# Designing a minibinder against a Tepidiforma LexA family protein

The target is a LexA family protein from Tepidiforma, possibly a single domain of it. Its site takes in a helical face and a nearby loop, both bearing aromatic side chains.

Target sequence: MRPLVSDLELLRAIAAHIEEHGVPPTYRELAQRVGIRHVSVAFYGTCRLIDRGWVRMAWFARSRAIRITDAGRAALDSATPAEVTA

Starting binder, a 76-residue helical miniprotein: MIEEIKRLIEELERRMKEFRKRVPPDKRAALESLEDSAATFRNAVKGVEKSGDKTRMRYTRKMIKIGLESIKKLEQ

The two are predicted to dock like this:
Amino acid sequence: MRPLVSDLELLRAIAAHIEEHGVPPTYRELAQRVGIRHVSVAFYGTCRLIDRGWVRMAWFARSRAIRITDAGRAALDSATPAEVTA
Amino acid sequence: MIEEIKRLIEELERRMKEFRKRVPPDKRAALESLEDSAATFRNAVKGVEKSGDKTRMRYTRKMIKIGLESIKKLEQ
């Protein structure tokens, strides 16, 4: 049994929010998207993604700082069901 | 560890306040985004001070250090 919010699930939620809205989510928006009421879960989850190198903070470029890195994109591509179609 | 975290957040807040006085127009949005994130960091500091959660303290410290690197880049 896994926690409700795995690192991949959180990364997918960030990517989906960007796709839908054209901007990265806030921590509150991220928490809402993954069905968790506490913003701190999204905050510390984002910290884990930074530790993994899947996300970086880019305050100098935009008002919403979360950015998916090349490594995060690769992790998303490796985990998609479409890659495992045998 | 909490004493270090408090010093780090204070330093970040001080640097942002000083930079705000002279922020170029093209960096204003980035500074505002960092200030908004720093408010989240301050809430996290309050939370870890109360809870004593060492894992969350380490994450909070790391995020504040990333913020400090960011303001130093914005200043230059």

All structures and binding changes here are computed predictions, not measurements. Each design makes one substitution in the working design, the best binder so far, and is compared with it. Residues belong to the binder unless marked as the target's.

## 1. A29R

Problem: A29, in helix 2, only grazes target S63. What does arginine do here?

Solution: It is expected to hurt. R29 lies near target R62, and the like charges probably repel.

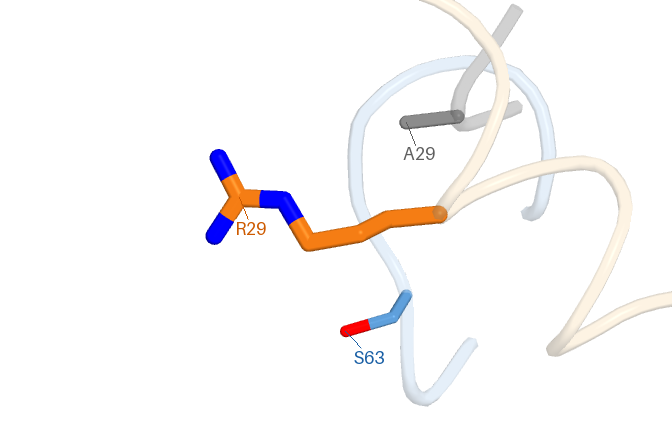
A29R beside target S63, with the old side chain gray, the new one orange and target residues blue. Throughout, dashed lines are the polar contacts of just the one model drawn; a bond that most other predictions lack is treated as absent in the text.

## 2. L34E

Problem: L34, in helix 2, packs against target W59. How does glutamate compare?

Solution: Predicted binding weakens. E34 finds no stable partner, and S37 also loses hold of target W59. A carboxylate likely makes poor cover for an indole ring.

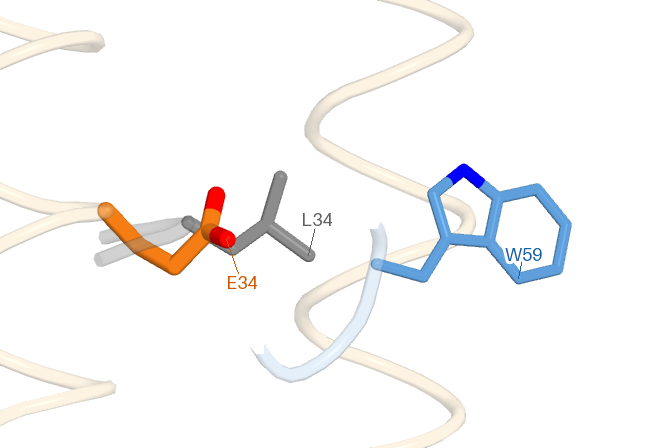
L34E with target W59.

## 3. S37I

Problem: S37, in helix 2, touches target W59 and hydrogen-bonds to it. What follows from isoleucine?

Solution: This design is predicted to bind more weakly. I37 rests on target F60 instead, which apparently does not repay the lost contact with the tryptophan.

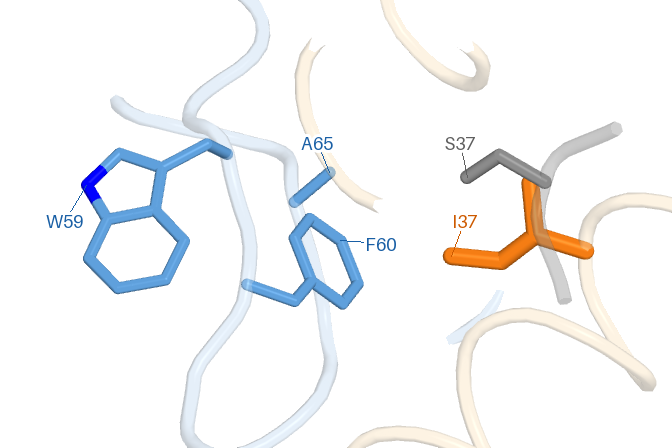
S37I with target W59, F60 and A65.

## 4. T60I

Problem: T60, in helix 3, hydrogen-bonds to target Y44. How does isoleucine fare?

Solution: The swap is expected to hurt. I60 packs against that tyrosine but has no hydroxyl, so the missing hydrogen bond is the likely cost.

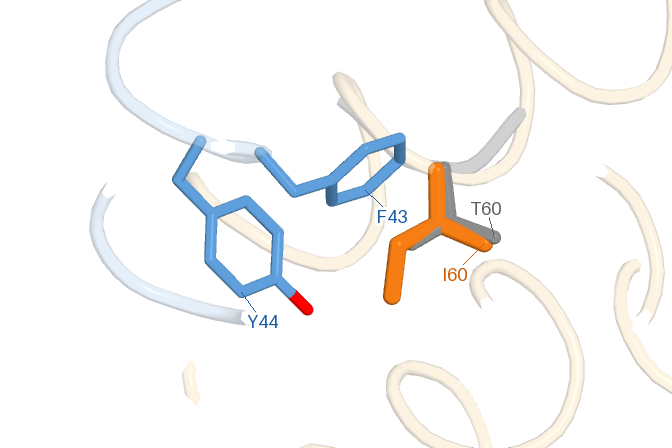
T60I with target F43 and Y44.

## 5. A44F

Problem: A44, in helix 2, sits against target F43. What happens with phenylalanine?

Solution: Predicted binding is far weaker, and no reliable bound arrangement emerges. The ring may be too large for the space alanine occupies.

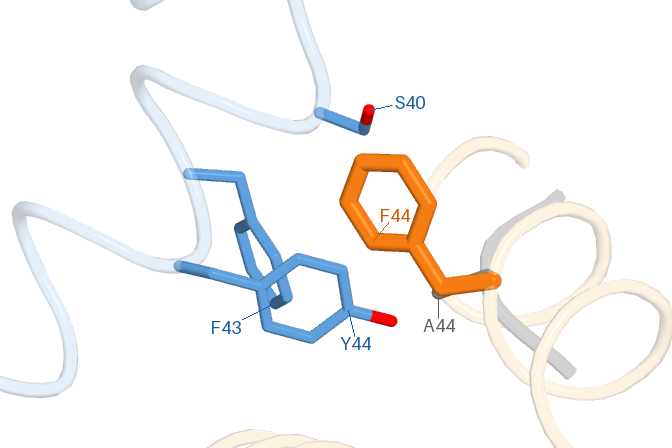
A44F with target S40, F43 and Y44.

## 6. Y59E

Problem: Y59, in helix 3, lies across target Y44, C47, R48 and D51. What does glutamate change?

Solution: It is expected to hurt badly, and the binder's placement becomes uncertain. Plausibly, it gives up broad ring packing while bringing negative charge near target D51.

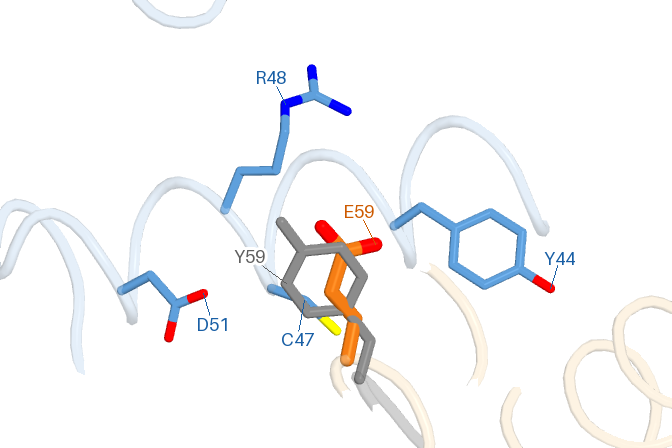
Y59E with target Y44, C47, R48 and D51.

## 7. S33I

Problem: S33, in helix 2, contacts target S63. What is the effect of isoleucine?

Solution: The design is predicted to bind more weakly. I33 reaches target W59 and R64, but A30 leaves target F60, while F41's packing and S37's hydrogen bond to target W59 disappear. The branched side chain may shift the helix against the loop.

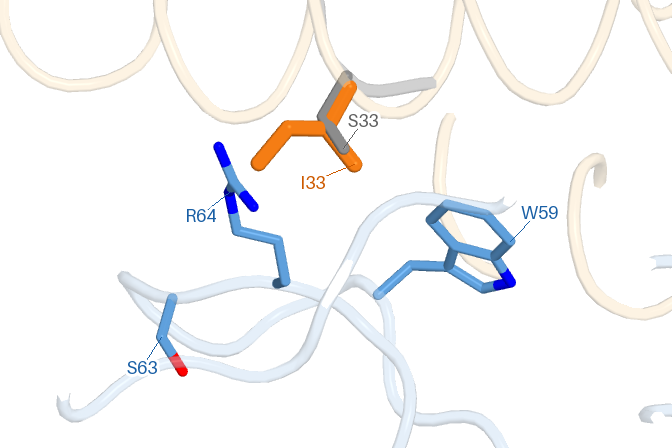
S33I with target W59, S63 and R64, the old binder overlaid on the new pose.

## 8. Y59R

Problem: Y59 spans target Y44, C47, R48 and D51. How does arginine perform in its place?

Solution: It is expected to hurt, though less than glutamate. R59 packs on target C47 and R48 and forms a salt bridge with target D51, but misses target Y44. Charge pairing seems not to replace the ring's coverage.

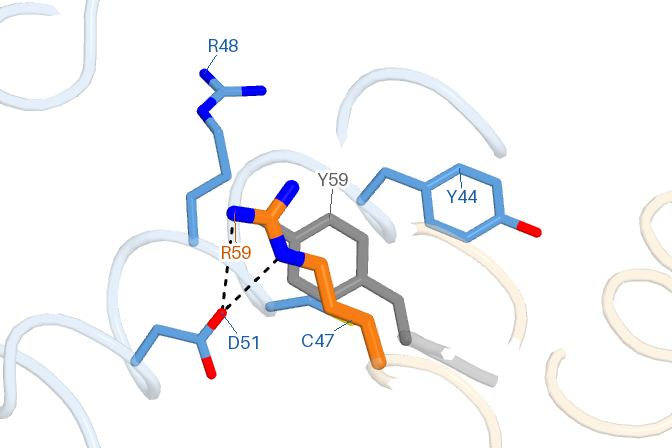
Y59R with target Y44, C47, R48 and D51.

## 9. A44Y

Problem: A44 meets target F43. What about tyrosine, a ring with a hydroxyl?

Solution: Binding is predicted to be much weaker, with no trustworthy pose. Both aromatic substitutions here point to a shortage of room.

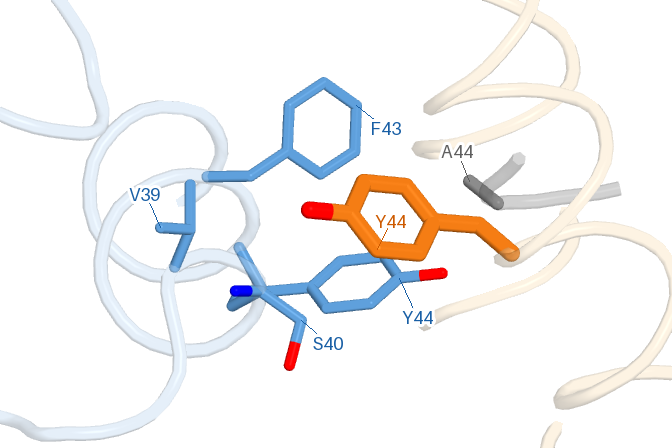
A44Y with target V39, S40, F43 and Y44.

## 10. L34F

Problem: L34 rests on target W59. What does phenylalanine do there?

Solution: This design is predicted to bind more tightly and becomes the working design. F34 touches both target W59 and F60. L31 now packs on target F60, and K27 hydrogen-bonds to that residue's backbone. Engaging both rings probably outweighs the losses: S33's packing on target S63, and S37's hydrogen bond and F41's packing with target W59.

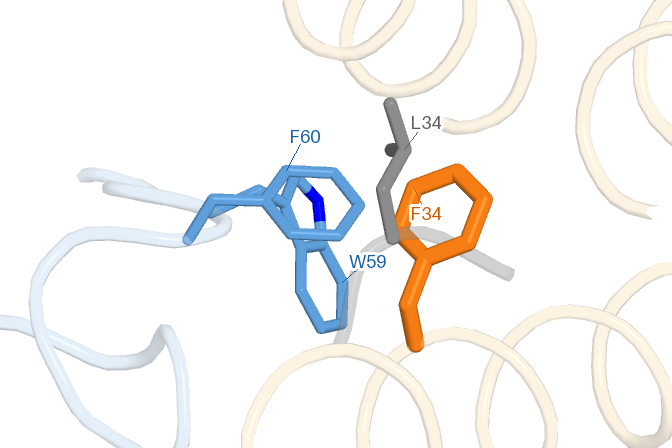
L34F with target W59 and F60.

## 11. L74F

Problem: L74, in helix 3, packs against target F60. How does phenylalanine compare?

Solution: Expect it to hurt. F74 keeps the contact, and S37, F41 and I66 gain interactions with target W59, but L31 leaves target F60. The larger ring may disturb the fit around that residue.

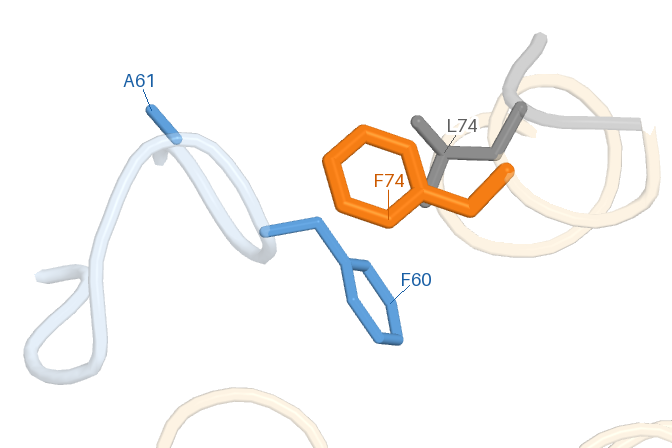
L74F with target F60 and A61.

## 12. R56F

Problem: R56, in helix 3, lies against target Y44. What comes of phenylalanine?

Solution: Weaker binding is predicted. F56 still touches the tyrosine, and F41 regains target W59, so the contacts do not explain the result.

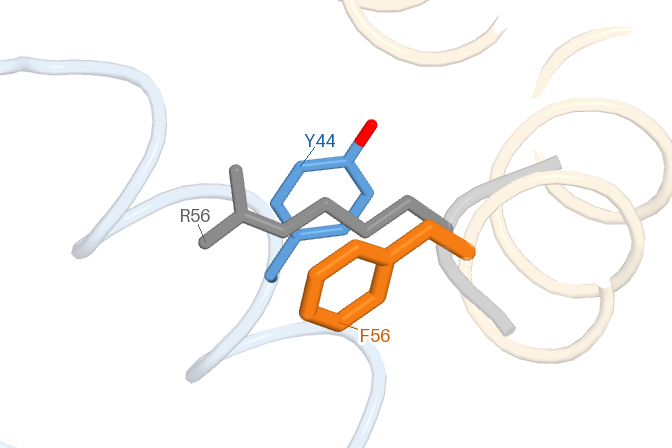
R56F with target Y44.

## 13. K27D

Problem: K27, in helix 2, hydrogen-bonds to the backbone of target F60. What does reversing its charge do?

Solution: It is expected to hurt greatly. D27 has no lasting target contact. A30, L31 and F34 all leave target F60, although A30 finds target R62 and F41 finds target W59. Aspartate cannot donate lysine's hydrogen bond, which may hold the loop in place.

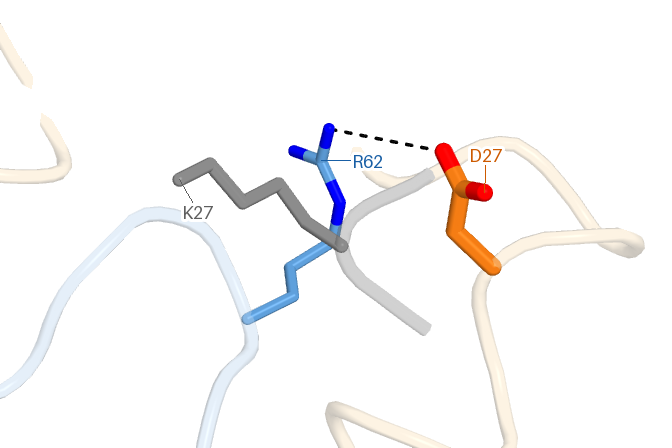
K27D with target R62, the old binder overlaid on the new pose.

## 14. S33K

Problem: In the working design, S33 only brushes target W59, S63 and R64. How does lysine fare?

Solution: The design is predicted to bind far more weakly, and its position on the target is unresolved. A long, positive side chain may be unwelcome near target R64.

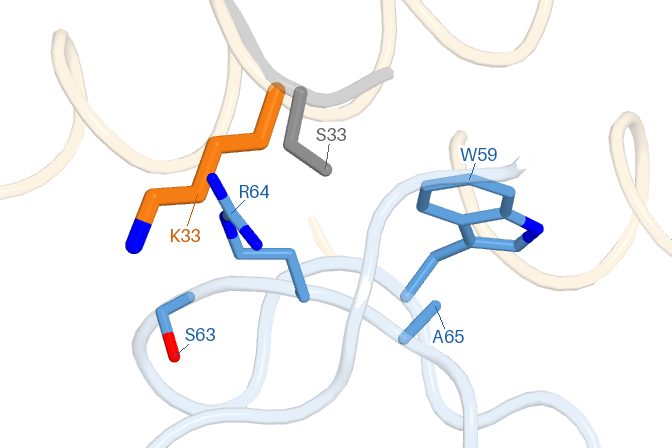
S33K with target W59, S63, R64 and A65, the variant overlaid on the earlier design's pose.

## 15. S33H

++++++++++

• [Activity]: Return all the entries word for word, but omit any pictures they contain.

• [Answer to this task]:
# Designing a minibinder against a Tepidiforma LexA family protein

The target is a LexA family protein from Tepidiforma, possibly a single domain of it. Its site takes in a helical face and a nearby loop, both bearing aromatic side chains.

Target sequence: MRPLVSDLELLRAIAAHIEEHGVPPTYRELAQRVGIRHVSVAFYGTCRLIDRGWVRMAWFARSRAIRITDAGRAALDSATPAEVTA

Starting binder, a 76-residue helical miniprotein: MIEEIKRLIEELERRMKEFRKRVPPDKRAALESLEDSAATFRNAVKGVEKSGDKTRMRYTRKMIKIGLESIKKLEQ

The two are predicted to dock like this:
Amino acid sequence: MRPLVSDLELLRAIAAHIEEHGVPPTYRELAQRVGIRHVSVAFYGTCRLIDRGWVRMAWFARSRAIRITDAGRAALDSATPAEVTA
Amino acid sequence: MIEEIKRLIEELERRMKEFRKRVPPDKRAALESLEDSAATFRNAVKGVEKSGDKTRMRYTRKMIKIGLESIKKLEQ
């Protein structure tokens, strides 16, 4: 049994929010998207993604700082069901 | 560890306040985004001070250090 919010699930939620809205989510928006009421879960989850190198903070470029890195994109591509179609 | 975290957040807040006085127009949005994130960091500091959660303290410290690197880049 896994926690409700795995690192991949959180990364997918960030990517989906960007796709839908054209901007990265806030921590509150991220928490809402993954069905968790506490913003701190999204905050510390984002910290884990930074530790993994899947996300970086880019305050100098935009008002919403979360950015998916090349490594995060690769992790998303490796985990998609479409890659495992045998 | 909490004493270090408090010093780090204070330093970040001080640097942002000083930079705000002279922020170029093209960096204003980035500074505002960092200030908004720093408010989240301050809430996290309050939370870890109360809870004593060492894992969350380490994450909070790391995020504040990333913020400090960011303001130093914005200043230059």

All structures and binding changes here are computed predictions, not measurements. Each design makes one substitution in the working design, the best binder so far, and is compared with it. Residues belong to the binder unless marked as the target's.

## 1. A29R

Problem: A29, in helix 2, only grazes target S63. What does arginine do here?

Solution: It is expected to hurt. R29 lies near target R62, and the like charges probably repel.

A29R beside target S63, with the old side chain gray, the new one orange and target residues blue. Throughout, dashed lines are the polar contacts of just the one model drawn; a bond that most other predictions lack is treated as absent in the text.

## 2. L34E

Problem: L34, in helix 2, packs against target W59. How does glutamate compare?

Solution: Predicted binding weakens. E34 finds no stable partner, and S37 also loses hold of target W59. A carboxylate likely makes poor cover for an indole ring.

L34E with target W59.

## 3. S37I

Problem: S37, in helix 2, touches target W59 and hydrogen-bonds to it. What follows from isoleucine?

Solution: This design is predicted to bind more weakly. I37 rests on target F60 instead, which apparently does not repay the lost contact with the tryptophan.

S37I with target W59, F60 and A65.

## 4. T60I

Problem: T60, in helix 3, hydrogen-bonds to target Y44. How does isoleucine fare?

Solution: The swap is expected to hurt. I60 packs against that tyrosine but has no hydroxyl, so the missing hydrogen bond is the likely cost.

T60I with target F43 and Y44.

## 5. A44F

Problem: A44, in helix 2, sits against target F43. What happens with phenylalanine?

Solution: Predicted binding is far weaker, and no reliable bound arrangement emerges. The ring may be too large for the space alanine occupies.

A44F with target S40, F43 and Y44.

## 6. Y59E

Problem: Y59, in helix 3, lies across target Y44, C47, R48 and D51. What does glutamate change?

Solution: It is expected to hurt badly, and the binder's placement becomes uncertain. Plausibly, it gives up broad ring packing while bringing negative charge near target D51.

Y59E with target Y44, C47, R48 and D51.

## 7. S33I

Problem: S33, in helix 2, contacts target S63. What is the effect of isoleucine?

Solution: The design is predicted to bind more weakly. I33 reaches target W59 and R64, but A30 leaves target F60, while F41's packing and S37's hydrogen bond to target W59 disappear. The branched side chain may shift the helix against the loop.

S33I with target W59, S63 and R64, the old binder overlaid on the new pose.

## 8. Y59R

Problem: Y59 spans target Y44, C47, R48 and D51. How does arginine perform in its place?

Solution: It is expected to hurt, though less than glutamate. R59 packs on target C47 and R48 and forms a salt bridge with target D51, but misses target Y44. Charge pairing seems not to replace the ring's coverage.

Y59R with target Y44, C47, R48 and D51.

## 9. A44Y

Problem: A44 meets target F43. What about tyrosine, a ring with a hydroxyl?

Solution: Binding is predicted to be much weaker, with no trustworthy pose. Both aromatic substitutions here point to a shortage of room.

A44Y with target V39, S40, F43 and Y44.

## 10. L34F

Problem: L34 rests on target W59. What does phenylalanine do there?

Solution: This design is predicted to bind more tightly and becomes the working design. F34 touches both target W59 and F60. L31 now packs on target F60, and K27 hydrogen-bonds to that residue's backbone. Engaging both rings probably outweighs the losses: S33's packing on target S63, and S37's hydrogen bond and F41's packing with target W59.

L34F with target W59 and F60.

## 11. L74F

Problem: L74, in helix 3, packs against target F60. How does phenylalanine compare?

Solution: Expect it to hurt. F74 keeps the contact, and S37, F41 and I66 gain interactions with target W59, but L31 leaves target F60. The larger ring may disturb the fit around that residue.

L74F with target F60 and A61.

## 12. R56F

Problem: R56, in helix 3, lies against target Y44. What comes of phenylalanine?

Solution: Weaker binding is predicted. F56 still touches the tyrosine, and F41 regains target W59, so the contacts do not explain the result.

R56F with target Y44.

## 13. K27D

Problem: K27, in helix 2, hydrogen-bonds to the backbone of target F60. What does reversing its charge do?

Solution: It is expected to hurt greatly. D27 has no lasting target contact. A30, L31 and F34 all leave target F60, although A30 finds target R62 and F41 finds target W59. Aspartate cannot donate lysine's hydrogen bond, which may hold the loop in place.

K27D with target R62, the old binder overlaid on the new pose.

## 14. S33K

Problem: In the working design, S33 only brushes target W59, S63 and R64. How does lysine fare?

Solution: The design is predicted to bind far more weakly, and its position on the target is unresolved. A long, positive side chain may be unwelcome near target R64.

S33K with target W59, S63, R64 and A65, the variant overlaid on the earlier design's pose.

## 15. S33H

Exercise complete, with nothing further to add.